Cuidacoches en Santa Fe: el Municipio busca una solución de fondo

La presencia de cuidacoches en Santa Fe capital volvió al centro del debate público, con el municipio decidido a avanzar sobre un problema histórico que mezcla convivencia urbana, inseguridad y una fuerte situación de vulnerabilidad social.

En la ciudad de Santa Fe, los llamados cuidacoches o trapitos forman parte del paisaje urbano desde hace décadas. Lo que comenzó como una changa ocasional se transformó en un fenómeno extendido, asociado a la crisis económica, la falta de empleo formal y los consumos problemáticos. Lejos de resolverse, el tema se volvió uno de los conflictos más complejos para las gestiones municipales.

El municipio ensayó distintas respuestas a lo largo del tiempo. Primero intentó regular la actividad, con registros y zonas delimitadas. Más tarde avanzó hacia la prohibición directa, ante el aumento de denuncias por aprietes, cobros indebidos y hechos de violencia vinculados al cuidado de autos en la vía pública.

Ahora, la gestión local busca ir un paso más allá y promover una ley provincial que le dé un marco jurídico más claro a las intervenciones, permita fijar sanciones efectivas y brinde herramientas para actuar cuando se verifican conductas extorsivas o agresivas hacia vecinos y automovilistas.

Un problema social antes que policial

Detrás de las discusiones sobre orden urbano, el fenómeno de los cuidacoches expone una realidad que se repite en todo el país. Según distintos relevamientos municipales y ONG, una porción significativa de quienes se dedican a esta tarea atraviesan situaciones de indigencia, viven en pensiones o en la calle y no cuentan con ingresos estables.

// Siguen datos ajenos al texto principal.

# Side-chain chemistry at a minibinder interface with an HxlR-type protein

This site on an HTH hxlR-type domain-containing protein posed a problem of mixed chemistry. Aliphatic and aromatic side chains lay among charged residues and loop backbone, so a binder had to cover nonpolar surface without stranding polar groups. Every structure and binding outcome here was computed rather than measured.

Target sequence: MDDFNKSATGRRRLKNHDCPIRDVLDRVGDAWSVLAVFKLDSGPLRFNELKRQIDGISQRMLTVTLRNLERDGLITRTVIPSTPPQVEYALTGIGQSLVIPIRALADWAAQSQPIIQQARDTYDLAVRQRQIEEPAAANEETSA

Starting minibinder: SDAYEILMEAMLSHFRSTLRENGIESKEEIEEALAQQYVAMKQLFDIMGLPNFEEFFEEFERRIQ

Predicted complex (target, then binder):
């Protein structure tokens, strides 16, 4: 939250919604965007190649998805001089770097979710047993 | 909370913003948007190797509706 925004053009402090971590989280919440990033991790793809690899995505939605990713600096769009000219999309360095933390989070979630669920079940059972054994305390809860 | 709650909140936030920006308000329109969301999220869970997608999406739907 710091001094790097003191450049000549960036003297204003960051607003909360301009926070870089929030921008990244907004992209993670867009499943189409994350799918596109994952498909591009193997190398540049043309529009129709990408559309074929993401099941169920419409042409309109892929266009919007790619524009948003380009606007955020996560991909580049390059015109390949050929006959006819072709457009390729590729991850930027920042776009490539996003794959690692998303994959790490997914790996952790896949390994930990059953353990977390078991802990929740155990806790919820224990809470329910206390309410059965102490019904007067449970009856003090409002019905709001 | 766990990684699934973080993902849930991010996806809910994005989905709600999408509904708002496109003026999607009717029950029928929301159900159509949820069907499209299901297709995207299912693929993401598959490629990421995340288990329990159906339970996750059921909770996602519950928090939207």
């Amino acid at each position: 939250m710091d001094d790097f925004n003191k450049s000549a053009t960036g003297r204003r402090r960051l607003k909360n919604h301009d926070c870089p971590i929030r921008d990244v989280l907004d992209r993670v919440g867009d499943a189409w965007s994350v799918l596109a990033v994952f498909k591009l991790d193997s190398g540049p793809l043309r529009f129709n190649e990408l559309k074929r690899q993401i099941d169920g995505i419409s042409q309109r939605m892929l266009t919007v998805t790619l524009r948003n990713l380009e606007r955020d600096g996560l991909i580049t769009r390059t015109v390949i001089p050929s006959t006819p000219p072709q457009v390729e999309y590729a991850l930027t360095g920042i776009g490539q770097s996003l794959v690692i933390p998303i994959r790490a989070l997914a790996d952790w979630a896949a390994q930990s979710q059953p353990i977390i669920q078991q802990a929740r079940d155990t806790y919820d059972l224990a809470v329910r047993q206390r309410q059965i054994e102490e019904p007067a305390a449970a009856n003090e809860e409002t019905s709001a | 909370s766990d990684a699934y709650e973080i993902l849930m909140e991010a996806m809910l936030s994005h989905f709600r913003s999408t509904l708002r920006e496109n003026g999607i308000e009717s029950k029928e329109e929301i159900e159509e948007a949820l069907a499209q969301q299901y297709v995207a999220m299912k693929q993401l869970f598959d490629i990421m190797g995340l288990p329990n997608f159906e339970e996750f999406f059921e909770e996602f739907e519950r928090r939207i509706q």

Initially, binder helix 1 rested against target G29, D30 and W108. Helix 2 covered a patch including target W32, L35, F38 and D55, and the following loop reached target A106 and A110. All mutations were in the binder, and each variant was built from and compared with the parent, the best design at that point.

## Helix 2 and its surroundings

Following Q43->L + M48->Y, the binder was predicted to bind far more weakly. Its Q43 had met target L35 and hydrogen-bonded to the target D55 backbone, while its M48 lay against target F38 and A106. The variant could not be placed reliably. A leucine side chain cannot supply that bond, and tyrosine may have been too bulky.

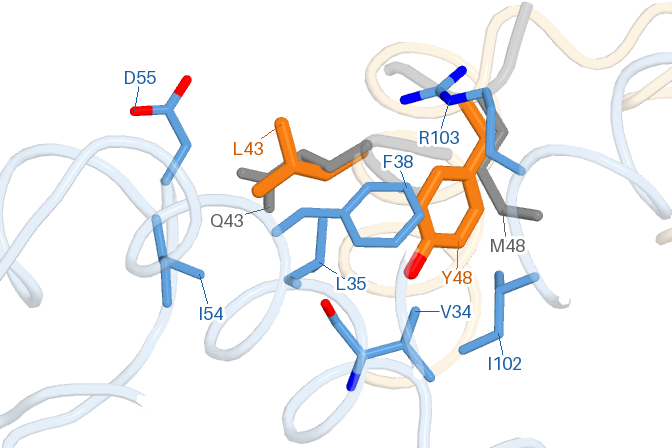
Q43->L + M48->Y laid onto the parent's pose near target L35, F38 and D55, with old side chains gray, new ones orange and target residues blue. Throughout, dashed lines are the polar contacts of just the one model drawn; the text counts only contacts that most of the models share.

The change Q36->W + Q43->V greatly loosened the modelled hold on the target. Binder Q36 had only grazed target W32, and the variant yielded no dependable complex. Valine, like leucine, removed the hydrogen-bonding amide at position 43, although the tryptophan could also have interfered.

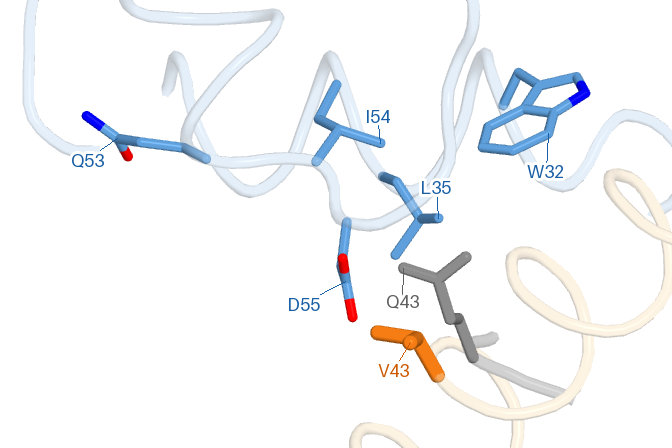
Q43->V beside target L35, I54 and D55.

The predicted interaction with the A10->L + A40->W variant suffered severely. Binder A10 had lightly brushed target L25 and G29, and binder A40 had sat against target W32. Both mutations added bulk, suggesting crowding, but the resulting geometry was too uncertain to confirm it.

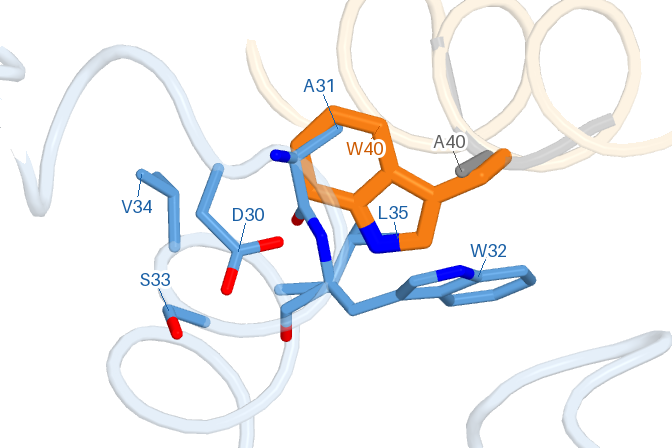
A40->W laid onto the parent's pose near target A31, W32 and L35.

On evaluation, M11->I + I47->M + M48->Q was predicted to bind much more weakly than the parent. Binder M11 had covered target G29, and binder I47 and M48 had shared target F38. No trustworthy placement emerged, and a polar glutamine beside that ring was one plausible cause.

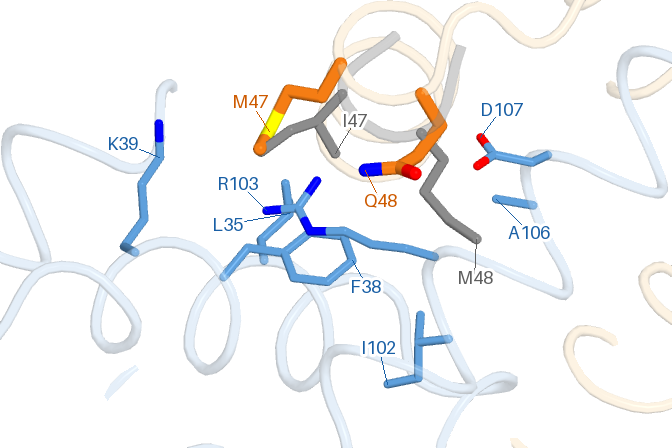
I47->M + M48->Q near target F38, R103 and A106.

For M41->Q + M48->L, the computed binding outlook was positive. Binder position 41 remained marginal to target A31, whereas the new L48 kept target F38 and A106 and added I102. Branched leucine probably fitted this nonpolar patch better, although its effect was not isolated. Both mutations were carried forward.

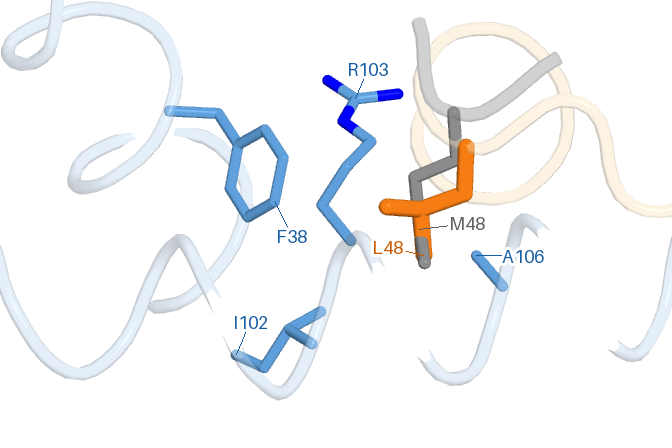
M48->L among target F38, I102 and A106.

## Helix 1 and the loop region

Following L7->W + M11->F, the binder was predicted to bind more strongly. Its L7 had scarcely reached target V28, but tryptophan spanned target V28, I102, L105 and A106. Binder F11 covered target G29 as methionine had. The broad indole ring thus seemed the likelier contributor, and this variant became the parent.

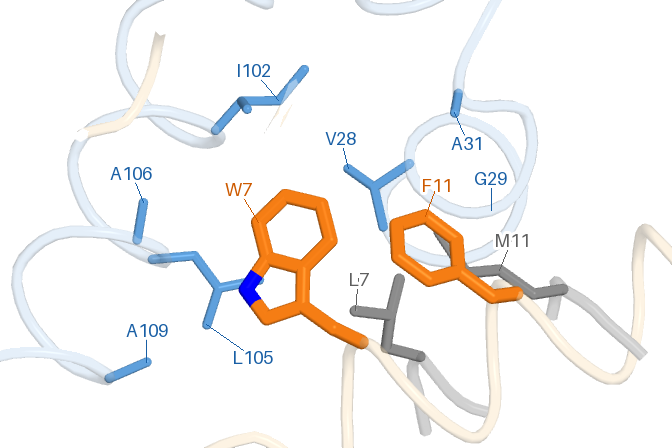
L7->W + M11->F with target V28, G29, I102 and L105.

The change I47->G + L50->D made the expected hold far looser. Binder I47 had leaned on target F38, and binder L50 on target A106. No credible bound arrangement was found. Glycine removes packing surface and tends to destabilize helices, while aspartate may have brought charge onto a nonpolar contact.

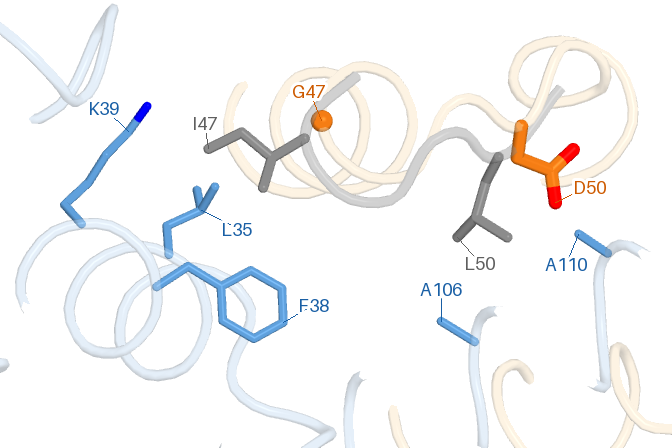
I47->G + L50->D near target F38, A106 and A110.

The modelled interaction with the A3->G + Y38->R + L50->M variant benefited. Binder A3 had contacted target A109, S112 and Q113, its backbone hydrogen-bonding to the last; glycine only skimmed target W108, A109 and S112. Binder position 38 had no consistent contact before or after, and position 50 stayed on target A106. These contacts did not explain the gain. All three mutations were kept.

También aparecen con fuerza los consumos problemáticos, que agravan la conflictividad y dificultan su inclusión en programas laborales o educativos. Organizaciones sociales y especialistas en adicciones advierten que, sin políticas integrales de salud mental y asistencia, cualquier medida puramente represiva tiende a fracasar o a desplazar el conflicto hacia otros espacios de la ciudad.

En paralelo, sectores comerciales y frentistas reclaman desde hace años mayor presencia del Estado. Argumentan que muchos clientes evitan determinadas cuadras por temor a situaciones de tensión con cuidacoches que exigen pagos obligatorios, con montos que en algunos casos dejan de ser una contribución voluntaria para convertirse en una cuasi tarifa informal.

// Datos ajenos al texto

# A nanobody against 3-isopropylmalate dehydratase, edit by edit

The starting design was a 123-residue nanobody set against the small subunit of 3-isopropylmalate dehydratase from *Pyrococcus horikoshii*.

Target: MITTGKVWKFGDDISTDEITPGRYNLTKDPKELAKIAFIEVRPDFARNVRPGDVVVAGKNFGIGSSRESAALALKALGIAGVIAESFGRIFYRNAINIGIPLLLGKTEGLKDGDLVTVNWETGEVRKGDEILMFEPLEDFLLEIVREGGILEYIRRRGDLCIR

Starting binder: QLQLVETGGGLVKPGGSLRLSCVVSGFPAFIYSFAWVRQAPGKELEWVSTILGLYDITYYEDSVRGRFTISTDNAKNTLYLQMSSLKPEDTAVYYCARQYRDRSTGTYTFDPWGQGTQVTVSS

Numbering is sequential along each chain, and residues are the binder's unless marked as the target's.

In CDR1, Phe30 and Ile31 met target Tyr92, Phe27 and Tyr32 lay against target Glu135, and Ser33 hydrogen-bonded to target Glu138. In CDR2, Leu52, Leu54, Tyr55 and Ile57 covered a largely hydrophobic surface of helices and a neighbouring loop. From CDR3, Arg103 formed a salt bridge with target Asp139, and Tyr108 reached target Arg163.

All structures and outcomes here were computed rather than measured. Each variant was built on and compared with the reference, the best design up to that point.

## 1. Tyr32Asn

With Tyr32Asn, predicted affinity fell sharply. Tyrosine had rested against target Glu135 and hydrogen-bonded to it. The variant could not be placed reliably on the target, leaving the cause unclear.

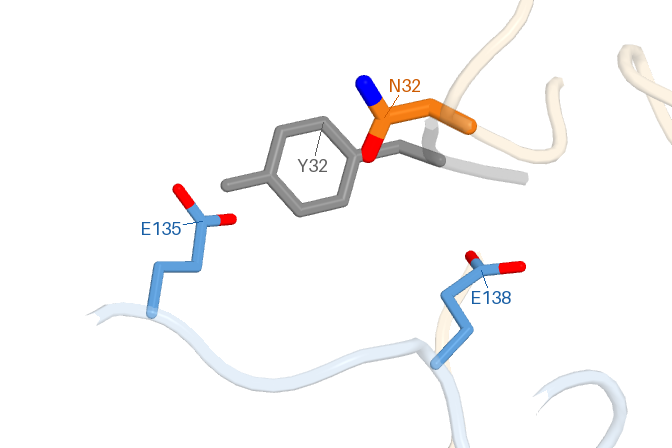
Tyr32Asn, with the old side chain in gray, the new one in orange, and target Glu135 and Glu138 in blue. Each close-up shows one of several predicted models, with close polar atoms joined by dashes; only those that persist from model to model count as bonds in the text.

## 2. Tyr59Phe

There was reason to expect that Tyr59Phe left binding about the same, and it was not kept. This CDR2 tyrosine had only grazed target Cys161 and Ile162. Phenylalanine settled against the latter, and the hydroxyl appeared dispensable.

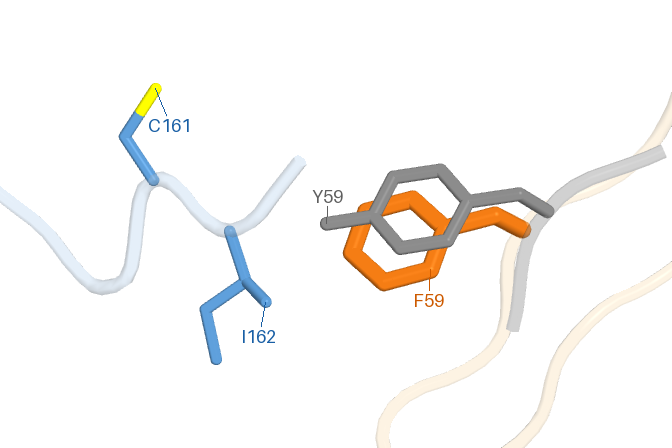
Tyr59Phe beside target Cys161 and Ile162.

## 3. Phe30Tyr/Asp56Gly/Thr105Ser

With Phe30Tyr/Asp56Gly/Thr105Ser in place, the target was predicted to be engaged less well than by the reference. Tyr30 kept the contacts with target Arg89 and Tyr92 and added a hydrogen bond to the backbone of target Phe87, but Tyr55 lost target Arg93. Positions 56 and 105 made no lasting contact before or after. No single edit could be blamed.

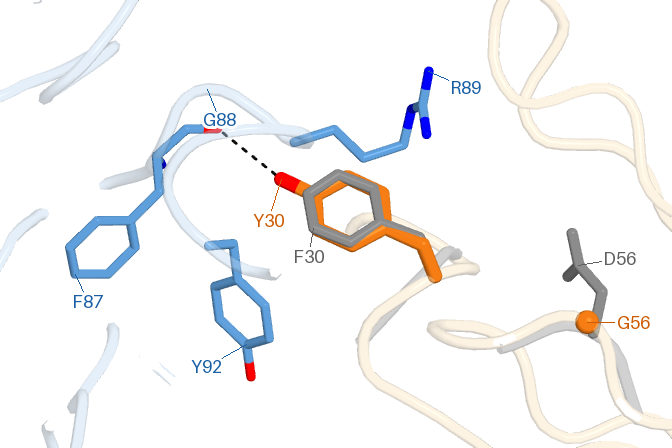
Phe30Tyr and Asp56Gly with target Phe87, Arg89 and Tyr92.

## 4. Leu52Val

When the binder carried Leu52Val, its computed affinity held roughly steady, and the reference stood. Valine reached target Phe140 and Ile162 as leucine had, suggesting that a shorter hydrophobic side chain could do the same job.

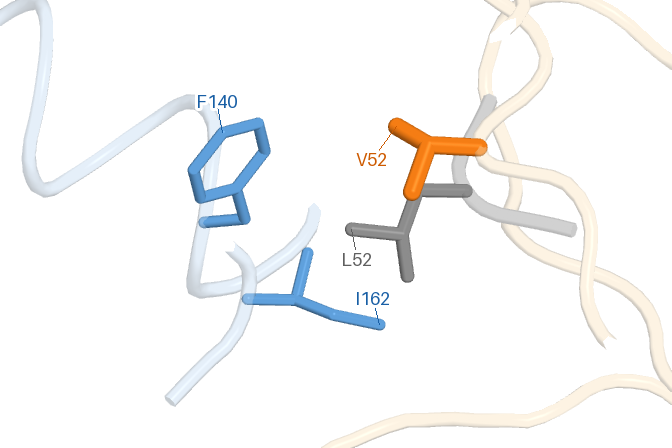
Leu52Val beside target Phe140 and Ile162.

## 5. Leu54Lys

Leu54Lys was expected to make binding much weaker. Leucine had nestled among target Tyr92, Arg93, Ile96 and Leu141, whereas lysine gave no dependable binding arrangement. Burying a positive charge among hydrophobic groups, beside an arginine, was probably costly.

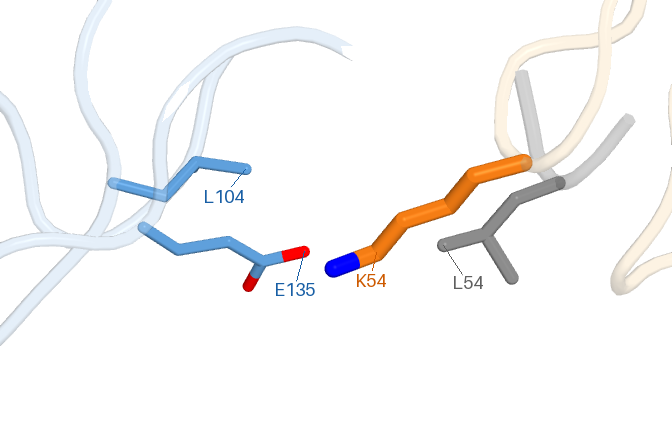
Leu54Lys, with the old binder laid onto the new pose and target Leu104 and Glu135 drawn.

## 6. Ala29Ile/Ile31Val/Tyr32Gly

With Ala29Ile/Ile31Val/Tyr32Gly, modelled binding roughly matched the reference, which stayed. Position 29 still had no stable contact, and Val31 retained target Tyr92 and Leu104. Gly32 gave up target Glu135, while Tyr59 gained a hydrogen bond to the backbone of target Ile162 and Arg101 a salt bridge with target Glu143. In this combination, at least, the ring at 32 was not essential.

La apuesta por una ley provincial

En este contexto, la Municipalidad de Santa Fe impulsa un esquema que combine controles más firmes con políticas sociales específicas. La búsqueda de una normativa provincial apunta a unificar criterios entre distintas localidades y evitar que, ante operativos en un barrio, los cuidacoches simplemente se trasladen a otra zona o a un municipio vecino.

La eventual ley podría definir con claridad qué conductas serán sancionadas, cómo se coordinarán los operativos con la Justicia provincial y cuáles serán las obligaciones de los municipios a la hora de ofrecer alternativas de inclusión laboral, capacitación y asistencia social.

Mientras tanto, la discusión sigue abierta en Santa Fe. Entre la demanda de mayor seguridad y orden en el espacio público, y la necesidad de atender la emergencia social que empuja a cientos de personas a vivir del cuidado informal de autos, la ciudad busca una salida que no ha logrado consolidarse en décadas.